*Task requirements*.
No pictures belong in the copy. Retype exactly, and only, the stretch of lines below from the one with "Binder helices 1" through the one with "## R16->L and N20->L".

*Records for processing*.
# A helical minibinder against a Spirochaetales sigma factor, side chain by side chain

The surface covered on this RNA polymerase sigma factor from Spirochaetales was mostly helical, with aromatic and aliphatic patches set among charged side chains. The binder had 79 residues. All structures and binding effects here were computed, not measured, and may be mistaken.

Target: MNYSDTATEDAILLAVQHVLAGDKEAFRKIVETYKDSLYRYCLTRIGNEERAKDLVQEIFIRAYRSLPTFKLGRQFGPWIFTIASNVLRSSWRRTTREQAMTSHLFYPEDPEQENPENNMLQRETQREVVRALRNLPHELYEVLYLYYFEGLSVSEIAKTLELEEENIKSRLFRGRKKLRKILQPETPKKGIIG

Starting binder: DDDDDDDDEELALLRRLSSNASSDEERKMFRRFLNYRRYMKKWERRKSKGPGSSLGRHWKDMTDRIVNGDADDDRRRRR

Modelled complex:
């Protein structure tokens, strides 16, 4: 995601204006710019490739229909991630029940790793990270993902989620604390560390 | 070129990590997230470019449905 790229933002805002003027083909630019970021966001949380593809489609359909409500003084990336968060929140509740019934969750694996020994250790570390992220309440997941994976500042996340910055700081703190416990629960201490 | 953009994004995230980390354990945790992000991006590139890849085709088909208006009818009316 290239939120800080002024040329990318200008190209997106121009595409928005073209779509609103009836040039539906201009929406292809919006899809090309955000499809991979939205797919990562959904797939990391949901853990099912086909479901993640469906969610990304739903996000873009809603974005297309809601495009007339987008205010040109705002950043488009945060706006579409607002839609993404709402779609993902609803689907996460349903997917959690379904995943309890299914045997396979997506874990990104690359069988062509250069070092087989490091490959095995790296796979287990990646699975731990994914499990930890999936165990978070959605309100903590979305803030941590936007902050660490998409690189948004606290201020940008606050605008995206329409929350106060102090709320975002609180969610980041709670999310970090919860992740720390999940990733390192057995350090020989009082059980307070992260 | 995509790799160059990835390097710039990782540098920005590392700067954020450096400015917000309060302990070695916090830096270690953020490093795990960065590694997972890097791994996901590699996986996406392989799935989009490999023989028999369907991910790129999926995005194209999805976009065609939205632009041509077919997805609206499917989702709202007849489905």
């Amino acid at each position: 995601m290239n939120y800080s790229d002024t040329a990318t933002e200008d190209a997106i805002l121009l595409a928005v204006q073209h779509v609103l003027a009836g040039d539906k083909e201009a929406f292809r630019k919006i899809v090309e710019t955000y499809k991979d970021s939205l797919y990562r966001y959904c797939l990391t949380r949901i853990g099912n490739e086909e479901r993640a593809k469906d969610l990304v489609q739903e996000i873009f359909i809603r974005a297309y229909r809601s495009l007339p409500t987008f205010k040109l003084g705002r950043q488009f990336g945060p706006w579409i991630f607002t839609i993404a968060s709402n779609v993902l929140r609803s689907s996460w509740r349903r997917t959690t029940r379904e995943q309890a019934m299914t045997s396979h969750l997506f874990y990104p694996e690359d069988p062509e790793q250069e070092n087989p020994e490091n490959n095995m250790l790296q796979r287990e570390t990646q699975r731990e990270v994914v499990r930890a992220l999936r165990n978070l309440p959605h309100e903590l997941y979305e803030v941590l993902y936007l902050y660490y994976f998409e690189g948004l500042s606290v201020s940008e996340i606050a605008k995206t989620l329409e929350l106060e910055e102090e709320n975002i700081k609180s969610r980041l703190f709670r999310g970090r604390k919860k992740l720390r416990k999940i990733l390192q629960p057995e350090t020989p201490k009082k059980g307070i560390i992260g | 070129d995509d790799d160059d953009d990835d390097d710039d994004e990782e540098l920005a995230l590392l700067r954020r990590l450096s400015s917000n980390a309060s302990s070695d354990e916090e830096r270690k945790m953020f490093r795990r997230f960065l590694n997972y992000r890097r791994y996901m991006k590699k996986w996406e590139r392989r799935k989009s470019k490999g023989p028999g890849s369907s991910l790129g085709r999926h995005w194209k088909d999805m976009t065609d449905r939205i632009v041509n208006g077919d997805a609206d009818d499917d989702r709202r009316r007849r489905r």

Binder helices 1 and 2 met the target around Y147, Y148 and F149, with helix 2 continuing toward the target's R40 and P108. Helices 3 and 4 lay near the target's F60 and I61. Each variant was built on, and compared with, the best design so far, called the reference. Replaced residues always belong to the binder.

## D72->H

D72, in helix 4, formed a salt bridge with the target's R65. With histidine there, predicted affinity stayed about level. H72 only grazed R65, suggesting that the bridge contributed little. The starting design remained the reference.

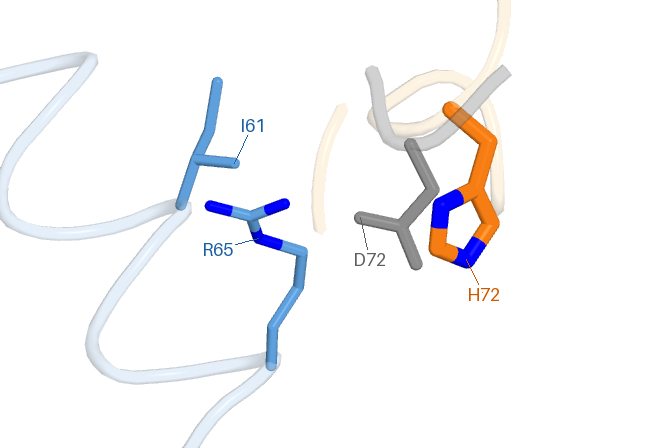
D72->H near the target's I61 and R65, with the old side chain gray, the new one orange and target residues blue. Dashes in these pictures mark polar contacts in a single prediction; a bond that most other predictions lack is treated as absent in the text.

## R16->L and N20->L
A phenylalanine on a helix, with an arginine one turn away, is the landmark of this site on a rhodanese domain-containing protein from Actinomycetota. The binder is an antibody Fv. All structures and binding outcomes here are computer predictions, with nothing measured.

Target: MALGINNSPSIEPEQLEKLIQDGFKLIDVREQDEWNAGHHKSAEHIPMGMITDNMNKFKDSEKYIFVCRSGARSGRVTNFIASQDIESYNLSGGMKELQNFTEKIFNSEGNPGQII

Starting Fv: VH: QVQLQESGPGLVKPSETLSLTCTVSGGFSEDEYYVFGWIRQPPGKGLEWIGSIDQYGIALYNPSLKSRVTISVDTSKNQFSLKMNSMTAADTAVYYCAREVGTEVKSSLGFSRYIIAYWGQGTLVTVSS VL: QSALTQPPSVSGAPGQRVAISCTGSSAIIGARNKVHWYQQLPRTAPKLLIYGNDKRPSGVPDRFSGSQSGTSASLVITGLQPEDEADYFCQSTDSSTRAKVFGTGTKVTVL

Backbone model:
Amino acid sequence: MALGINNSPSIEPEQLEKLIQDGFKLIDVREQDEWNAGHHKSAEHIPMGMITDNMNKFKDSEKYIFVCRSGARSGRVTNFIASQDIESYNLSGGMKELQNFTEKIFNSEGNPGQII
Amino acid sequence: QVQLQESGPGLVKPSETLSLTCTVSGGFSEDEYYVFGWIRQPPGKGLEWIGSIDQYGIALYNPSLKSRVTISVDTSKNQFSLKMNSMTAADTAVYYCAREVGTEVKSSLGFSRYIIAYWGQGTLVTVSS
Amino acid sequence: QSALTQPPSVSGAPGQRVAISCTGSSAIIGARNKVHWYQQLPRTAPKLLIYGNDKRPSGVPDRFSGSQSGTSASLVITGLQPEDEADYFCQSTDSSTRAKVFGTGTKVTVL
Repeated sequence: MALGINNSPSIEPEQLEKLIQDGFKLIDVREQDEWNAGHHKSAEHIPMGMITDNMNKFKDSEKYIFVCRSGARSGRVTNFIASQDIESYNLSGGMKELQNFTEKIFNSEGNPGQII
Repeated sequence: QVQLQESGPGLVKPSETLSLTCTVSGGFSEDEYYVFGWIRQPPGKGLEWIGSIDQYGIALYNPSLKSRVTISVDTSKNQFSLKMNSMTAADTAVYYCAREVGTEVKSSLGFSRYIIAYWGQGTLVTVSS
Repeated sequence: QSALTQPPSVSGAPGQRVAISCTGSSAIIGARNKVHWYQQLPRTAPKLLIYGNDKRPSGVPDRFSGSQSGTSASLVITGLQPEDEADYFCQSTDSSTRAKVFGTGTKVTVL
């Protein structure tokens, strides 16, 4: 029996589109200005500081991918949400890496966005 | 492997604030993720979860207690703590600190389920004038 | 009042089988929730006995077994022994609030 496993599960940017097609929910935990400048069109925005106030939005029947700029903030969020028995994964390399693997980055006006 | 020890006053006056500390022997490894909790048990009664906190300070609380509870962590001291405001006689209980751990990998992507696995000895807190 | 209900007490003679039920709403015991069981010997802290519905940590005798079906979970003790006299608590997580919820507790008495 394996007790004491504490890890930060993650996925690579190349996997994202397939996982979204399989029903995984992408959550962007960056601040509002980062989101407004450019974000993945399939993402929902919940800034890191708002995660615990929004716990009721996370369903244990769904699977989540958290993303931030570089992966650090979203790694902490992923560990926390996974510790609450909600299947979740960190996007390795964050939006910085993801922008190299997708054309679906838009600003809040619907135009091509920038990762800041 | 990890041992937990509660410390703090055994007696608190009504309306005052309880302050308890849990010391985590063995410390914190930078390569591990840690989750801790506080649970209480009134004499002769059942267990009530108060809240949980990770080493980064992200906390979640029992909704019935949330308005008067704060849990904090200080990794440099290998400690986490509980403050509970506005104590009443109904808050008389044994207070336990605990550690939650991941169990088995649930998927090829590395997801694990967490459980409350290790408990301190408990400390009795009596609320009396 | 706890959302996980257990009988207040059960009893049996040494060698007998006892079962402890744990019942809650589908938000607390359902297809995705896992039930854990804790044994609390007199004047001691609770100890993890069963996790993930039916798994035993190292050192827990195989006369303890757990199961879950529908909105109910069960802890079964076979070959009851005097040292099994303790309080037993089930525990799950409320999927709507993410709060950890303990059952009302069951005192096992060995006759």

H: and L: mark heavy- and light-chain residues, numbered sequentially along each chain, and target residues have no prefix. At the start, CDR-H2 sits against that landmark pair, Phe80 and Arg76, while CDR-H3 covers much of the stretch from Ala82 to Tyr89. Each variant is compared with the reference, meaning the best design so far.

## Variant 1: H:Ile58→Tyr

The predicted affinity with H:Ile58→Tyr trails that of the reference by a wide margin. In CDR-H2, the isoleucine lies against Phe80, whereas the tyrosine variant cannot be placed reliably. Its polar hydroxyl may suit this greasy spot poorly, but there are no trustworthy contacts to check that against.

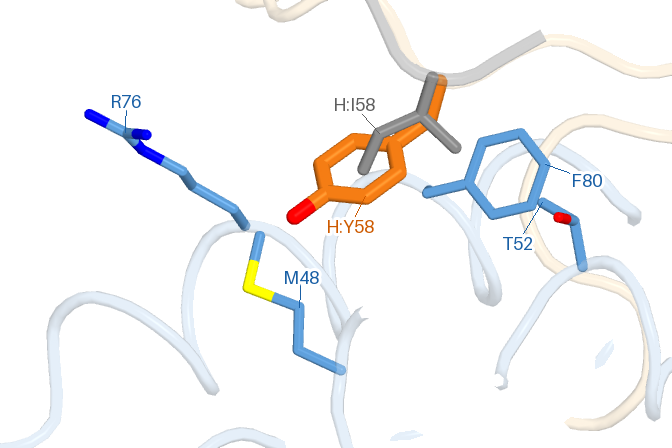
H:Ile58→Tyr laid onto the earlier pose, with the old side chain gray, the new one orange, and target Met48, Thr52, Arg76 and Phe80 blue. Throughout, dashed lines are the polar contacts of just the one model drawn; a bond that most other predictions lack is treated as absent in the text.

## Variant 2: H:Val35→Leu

*Answer for this exercise*.
Binder helices 1 and 2 met the target around Y147, Y148 and F149, with helix 2 continuing toward the target's R40 and P108. Helices 3 and 4 lay near the target's F60 and I61. Each variant was built on, and compared with, the best design so far, called the reference. Replaced residues always belong to the binder.

## D72->H

D72, in helix 4, formed a salt bridge with the target's R65. With histidine there, predicted affinity stayed about level. H72 only grazed R65, suggesting that the bridge contributed little. The starting design remained the reference.

D72->H near the target's I61 and R65, with the old side chain gray, the new one orange and target residues blue. Dashes in these pictures mark polar contacts in a single prediction; a bond that most other predictions lack is treated as absent in the text.

## R16->L and N20->L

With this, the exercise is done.